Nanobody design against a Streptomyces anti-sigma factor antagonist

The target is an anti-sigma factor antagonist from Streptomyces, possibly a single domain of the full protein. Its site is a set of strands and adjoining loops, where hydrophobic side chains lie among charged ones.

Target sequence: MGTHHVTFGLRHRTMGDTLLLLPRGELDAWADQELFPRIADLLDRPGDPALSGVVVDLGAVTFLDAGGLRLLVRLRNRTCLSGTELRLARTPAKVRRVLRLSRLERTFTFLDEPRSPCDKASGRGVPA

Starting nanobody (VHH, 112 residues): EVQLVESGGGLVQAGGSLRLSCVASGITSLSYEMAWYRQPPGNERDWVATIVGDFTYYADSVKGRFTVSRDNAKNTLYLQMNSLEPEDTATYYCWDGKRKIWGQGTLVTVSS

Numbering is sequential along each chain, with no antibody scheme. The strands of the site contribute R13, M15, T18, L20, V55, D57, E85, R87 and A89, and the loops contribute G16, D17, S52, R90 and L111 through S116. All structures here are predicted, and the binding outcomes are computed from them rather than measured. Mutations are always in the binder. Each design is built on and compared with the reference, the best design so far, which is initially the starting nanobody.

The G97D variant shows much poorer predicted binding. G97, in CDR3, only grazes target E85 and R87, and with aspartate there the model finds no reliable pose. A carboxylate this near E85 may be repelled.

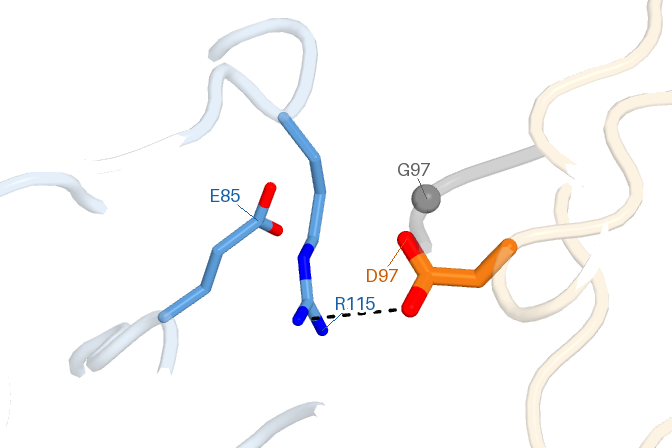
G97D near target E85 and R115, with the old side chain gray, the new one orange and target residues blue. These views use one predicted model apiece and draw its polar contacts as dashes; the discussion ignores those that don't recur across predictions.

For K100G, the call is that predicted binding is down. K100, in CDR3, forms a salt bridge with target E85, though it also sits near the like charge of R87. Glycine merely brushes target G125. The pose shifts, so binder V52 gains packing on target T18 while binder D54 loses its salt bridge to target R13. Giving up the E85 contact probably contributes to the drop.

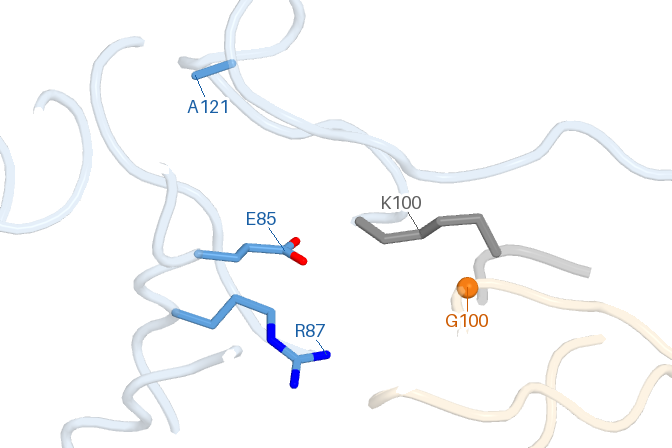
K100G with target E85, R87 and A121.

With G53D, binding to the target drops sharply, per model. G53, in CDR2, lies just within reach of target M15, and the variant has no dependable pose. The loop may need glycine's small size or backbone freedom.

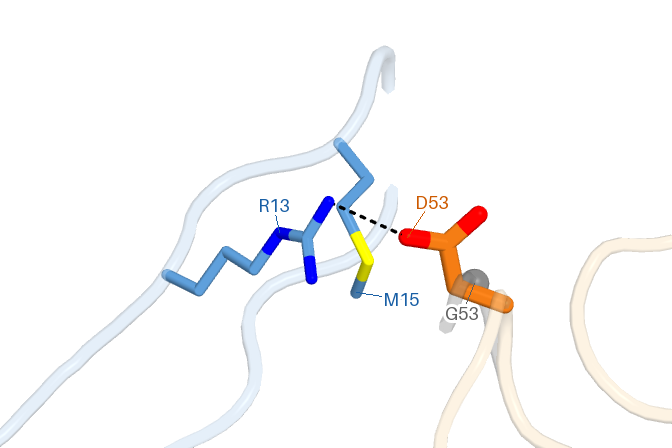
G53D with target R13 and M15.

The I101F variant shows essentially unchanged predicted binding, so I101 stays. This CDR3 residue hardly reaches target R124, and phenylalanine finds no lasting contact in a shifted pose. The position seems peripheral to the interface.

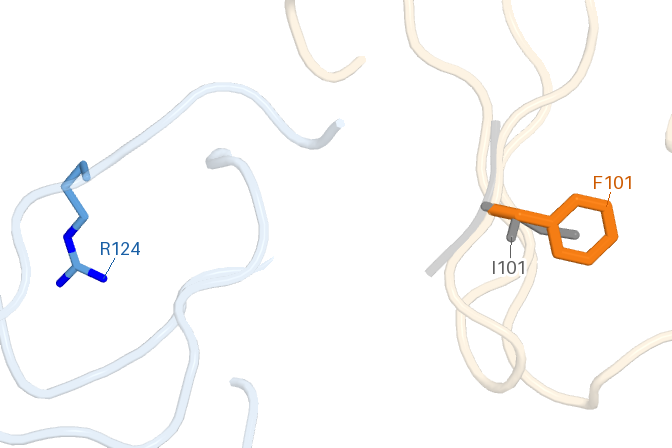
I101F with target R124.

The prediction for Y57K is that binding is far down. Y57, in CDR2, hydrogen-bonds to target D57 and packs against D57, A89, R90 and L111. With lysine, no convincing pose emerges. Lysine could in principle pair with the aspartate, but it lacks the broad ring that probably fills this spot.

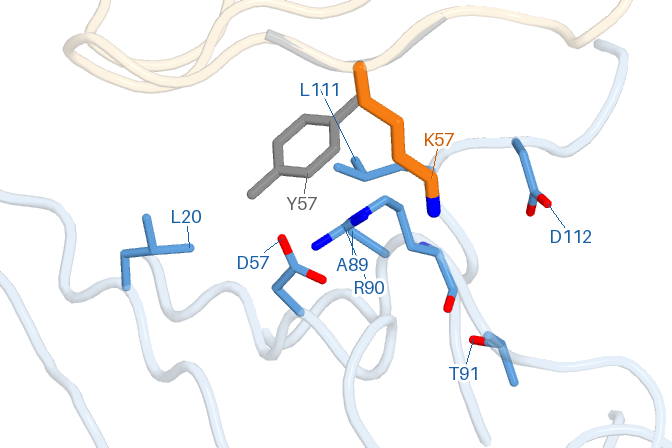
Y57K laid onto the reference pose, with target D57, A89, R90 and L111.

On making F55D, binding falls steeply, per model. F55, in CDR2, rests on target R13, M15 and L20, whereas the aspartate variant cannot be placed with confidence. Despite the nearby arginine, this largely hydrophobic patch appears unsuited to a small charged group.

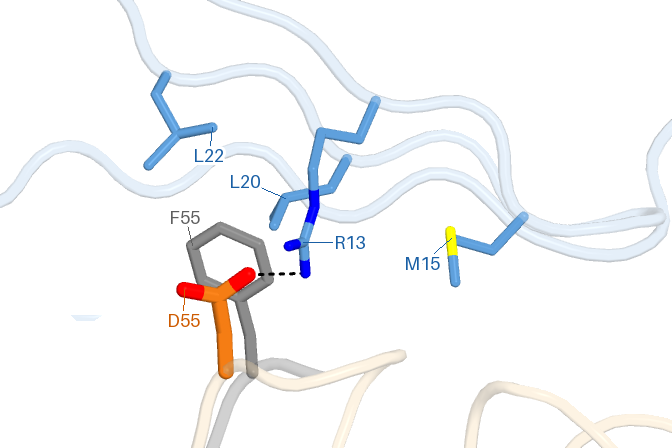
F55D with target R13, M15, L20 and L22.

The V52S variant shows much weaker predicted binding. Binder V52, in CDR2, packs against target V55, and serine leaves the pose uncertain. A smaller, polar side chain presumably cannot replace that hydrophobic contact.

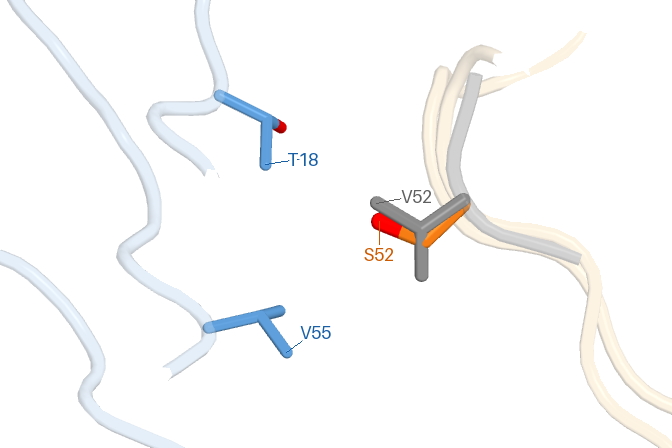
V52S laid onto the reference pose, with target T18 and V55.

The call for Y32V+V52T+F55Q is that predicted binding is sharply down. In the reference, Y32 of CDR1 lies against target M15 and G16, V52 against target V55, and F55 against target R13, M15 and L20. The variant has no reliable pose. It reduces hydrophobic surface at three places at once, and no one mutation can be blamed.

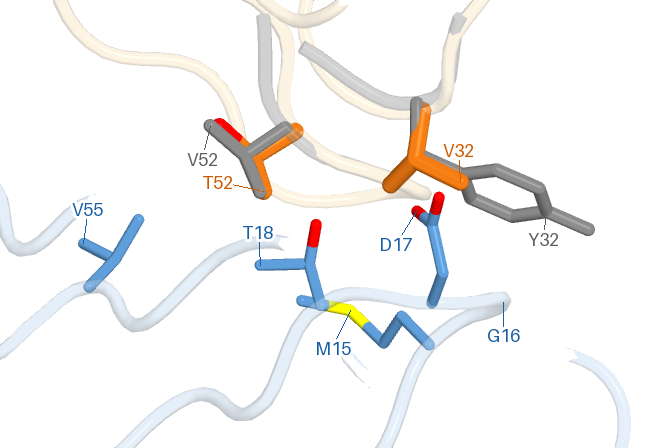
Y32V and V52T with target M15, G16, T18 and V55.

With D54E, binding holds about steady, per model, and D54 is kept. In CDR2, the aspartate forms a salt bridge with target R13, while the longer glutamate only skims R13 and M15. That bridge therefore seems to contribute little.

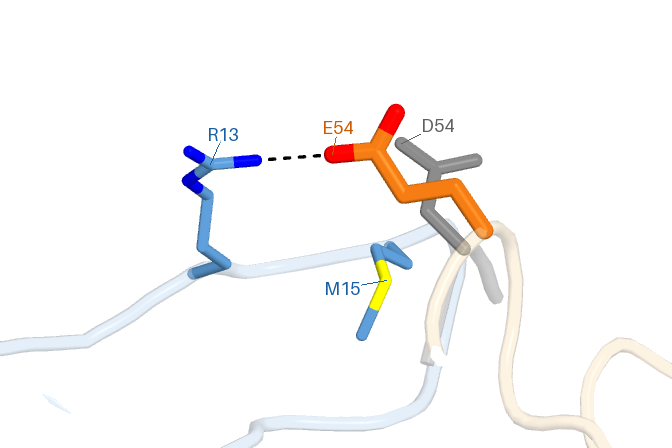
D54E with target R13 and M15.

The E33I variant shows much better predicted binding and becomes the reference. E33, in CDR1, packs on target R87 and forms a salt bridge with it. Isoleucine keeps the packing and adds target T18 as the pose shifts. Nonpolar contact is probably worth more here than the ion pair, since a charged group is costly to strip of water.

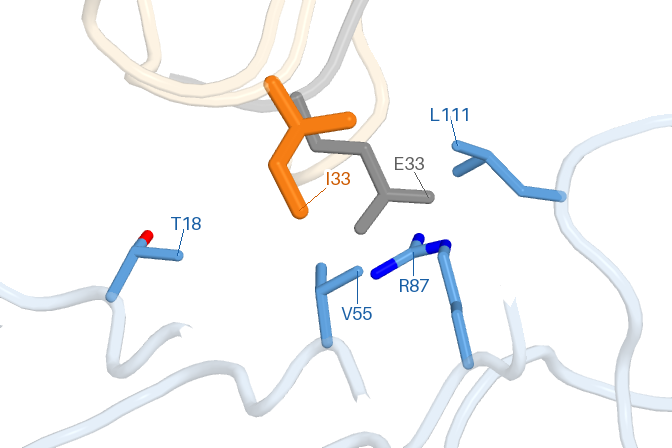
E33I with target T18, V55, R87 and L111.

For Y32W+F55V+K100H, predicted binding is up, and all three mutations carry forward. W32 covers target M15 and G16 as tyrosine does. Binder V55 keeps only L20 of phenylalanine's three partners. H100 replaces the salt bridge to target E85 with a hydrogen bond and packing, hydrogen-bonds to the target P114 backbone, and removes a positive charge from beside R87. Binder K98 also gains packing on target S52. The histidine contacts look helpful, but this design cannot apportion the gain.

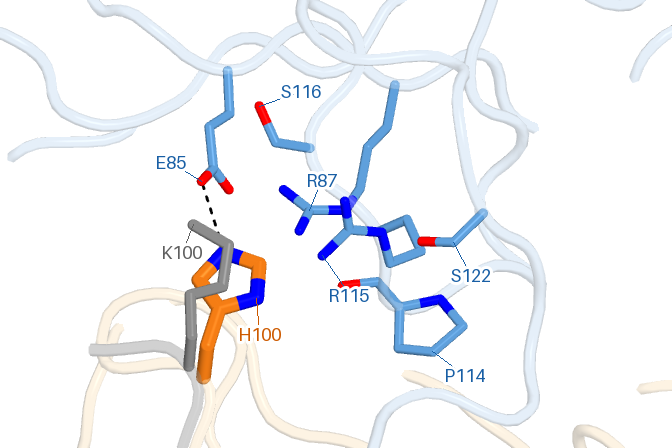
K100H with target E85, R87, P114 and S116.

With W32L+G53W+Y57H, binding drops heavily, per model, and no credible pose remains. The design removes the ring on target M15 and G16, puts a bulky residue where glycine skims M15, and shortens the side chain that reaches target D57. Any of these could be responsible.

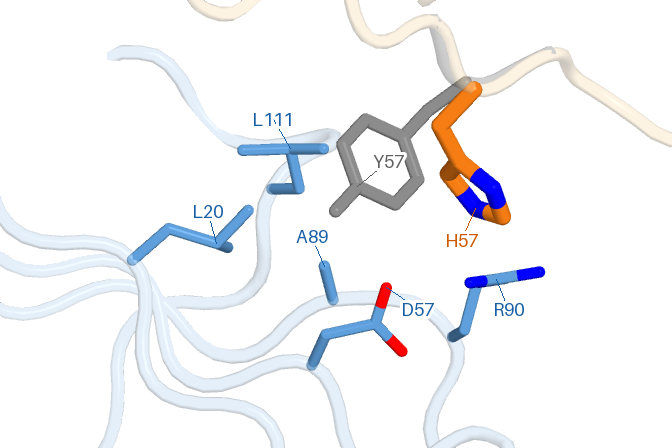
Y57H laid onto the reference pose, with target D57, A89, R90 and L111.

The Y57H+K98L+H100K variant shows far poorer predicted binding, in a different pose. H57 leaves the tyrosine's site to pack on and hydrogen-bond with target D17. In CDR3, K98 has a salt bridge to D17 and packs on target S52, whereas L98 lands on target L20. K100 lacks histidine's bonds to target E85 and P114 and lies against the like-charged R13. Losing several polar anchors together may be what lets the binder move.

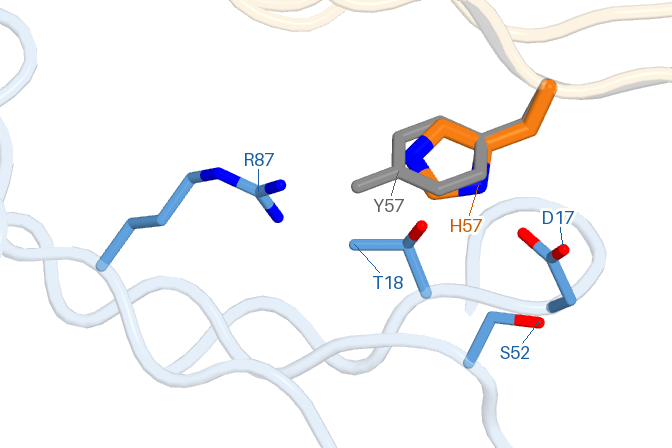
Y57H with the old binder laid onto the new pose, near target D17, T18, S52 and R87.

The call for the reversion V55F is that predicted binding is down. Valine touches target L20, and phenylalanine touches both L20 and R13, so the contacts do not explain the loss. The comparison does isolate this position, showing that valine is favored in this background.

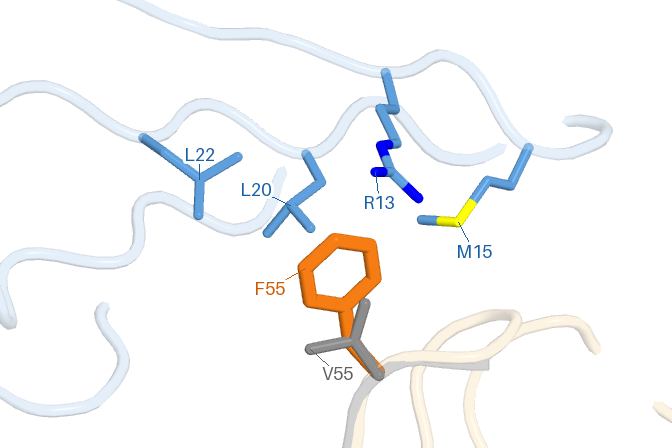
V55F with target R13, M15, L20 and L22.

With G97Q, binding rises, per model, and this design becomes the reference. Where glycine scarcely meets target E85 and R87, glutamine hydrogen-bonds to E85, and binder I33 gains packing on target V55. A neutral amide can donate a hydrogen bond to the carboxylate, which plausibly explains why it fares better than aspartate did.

**Your goal**
Your job is to copy each entry exactly as written; the pictures do not go in.

**Output for this task**
Nanobody design against a Streptomyces anti-sigma factor antagonist

The target is an anti-sigma factor antagonist from Streptomyces, possibly a single domain of the full protein. Its site is a set of strands and adjoining loops, where hydrophobic side chains lie among charged ones.

Target sequence: MGTHHVTFGLRHRTMGDTLLLLPRGELDAWADQELFPRIADLLDRPGDPALSGVVVDLGAVTFLDAGGLRLLVRLRNRTCLSGTELRLARTPAKVRRVLRLSRLERTFTFLDEPRSPCDKASGRGVPA

Starting nanobody (VHH, 112 residues): EVQLVESGGGLVQAGGSLRLSCVASGITSLSYEMAWYRQPPGNERDWVATIVGDFTYYADSVKGRFTVSRDNAKNTLYLQMNSLEPEDTATYYCWDGKRKIWGQGTLVTVSS

Numbering is sequential along each chain, with no antibody scheme. The strands of the site contribute R13, M15, T18, L20, V55, D57, E85, R87 and A89, and the loops contribute G16, D17, S52, R90 and L111 through S116. All structures here are predicted, and the binding outcomes are computed from them rather than measured. Mutations are always in the binder. Each design is built on and compared with the reference, the best design so far, which is initially the starting nanobody.

The G97D variant shows much poorer predicted binding. G97, in CDR3, only grazes target E85 and R87, and with aspartate there the model finds no reliable pose. A carboxylate this near E85 may be repelled.

G97D near target E85 and R115, with the old side chain gray, the new one orange and target residues blue. These views use one predicted model apiece and draw its polar contacts as dashes; the discussion ignores those that don't recur across predictions.

For K100G, the call is that predicted binding is down. K100, in CDR3, forms a salt bridge with target E85, though it also sits near the like charge of R87. Glycine merely brushes target G125. The pose shifts, so binder V52 gains packing on target T18 while binder D54 loses its salt bridge to target R13. Giving up the E85 contact probably contributes to the drop.

K100G with target E85, R87 and A121.

With G53D, binding to the target drops sharply, per model. G53, in CDR2, lies just within reach of target M15, and the variant has no dependable pose. The loop may need glycine's small size or backbone freedom.

G53D with target R13 and M15.

The I101F variant shows essentially unchanged predicted binding, so I101 stays. This CDR3 residue hardly reaches target R124, and phenylalanine finds no lasting contact in a shifted pose. The position seems peripheral to the interface.

I101F with target R124.

The prediction for Y57K is that binding is far down. Y57, in CDR2, hydrogen-bonds to target D57 and packs against D57, A89, R90 and L111. With lysine, no convincing pose emerges. Lysine could in principle pair with the aspartate, but it lacks the broad ring that probably fills this spot.

Y57K laid onto the reference pose, with target D57, A89, R90 and L111.

On making F55D, binding falls steeply, per model. F55, in CDR2, rests on target R13, M15 and L20, whereas the aspartate variant cannot be placed with confidence. Despite the nearby arginine, this largely hydrophobic patch appears unsuited to a small charged group.

F55D with target R13, M15, L20 and L22.

The V52S variant shows much weaker predicted binding. Binder V52, in CDR2, packs against target V55, and serine leaves the pose uncertain. A smaller, polar side chain presumably cannot replace that hydrophobic contact.

V52S laid onto the reference pose, with target T18 and V55.

The call for Y32V+V52T+F55Q is that predicted binding is sharply down. In the reference, Y32 of CDR1 lies against target M15 and G16, V52 against target V55, and F55 against target R13, M15 and L20. The variant has no reliable pose. It reduces hydrophobic surface at three places at once, and no one mutation can be blamed.

Y32V and V52T with target M15, G16, T18 and V55.

With D54E, binding holds about steady, per model, and D54 is kept. In CDR2, the aspartate forms a salt bridge with target R13, while the longer glutamate only skims R13 and M15. That bridge therefore seems to contribute little.

D54E with target R13 and M15.

The E33I variant shows much better predicted binding and becomes the reference. E33, in CDR1, packs on target R87 and forms a salt bridge with it. Isoleucine keeps the packing and adds target T18 as the pose shifts. Nonpolar contact is probably worth more here than the ion pair, since a charged group is costly to strip of water.

E33I with target T18, V55, R87 and L111.

For Y32W+F55V+K100H, predicted binding is up, and all three mutations carry forward. W32 covers target M15 and G16 as tyrosine does. Binder V55 keeps only L20 of phenylalanine's three partners. H100 replaces the salt bridge to target E85 with a hydrogen bond and packing, hydrogen-bonds to the target P114 backbone, and removes a positive charge from beside R87. Binder K98 also gains packing on target S52. The histidine contacts look helpful, but this design cannot apportion the gain.

K100H with target E85, R87, P114 and S116.

With W32L+G53W+Y57H, binding drops heavily, per model, and no credible pose remains. The design removes the ring on target M15 and G16, puts a bulky residue where glycine skims M15, and shortens the side chain that reaches target D57. Any of these could be responsible.

Y57H laid onto the reference pose, with target D57, A89, R90 and L111.

The Y57H+K98L+H100K variant shows far poorer predicted binding, in a different pose. H57 leaves the tyrosine's site to pack on and hydrogen-bond with target D17. In CDR3, K98 has a salt bridge to D17 and packs on target S52, whereas L98 lands on target L20. K100 lacks histidine's bonds to target E85 and P114 and lies against the like-charged R13. Losing several polar anchors together may be what lets the binder move.

Y57H with the old binder laid onto the new pose, near target D17, T18, S52 and R87.

The call for the reversion V55F is that predicted binding is down. Valine touches target L20, and phenylalanine touches both L20 and R13, so the contacts do not explain the loss. The comparison does isolate this position, showing that valine is favored in this background.

V55F with target R13, M15, L20 and L22.

With G97Q, binding rises, per model, and this design becomes the reference. Where glycine scarcely meets target E85 and R87, glutamine hydrogen-bonds to E85, and binder I33 gains packing on target V55. A neutral amide can donate a hydrogen bond to the carboxylate, which plausibly explains why it fares better than aspartate did.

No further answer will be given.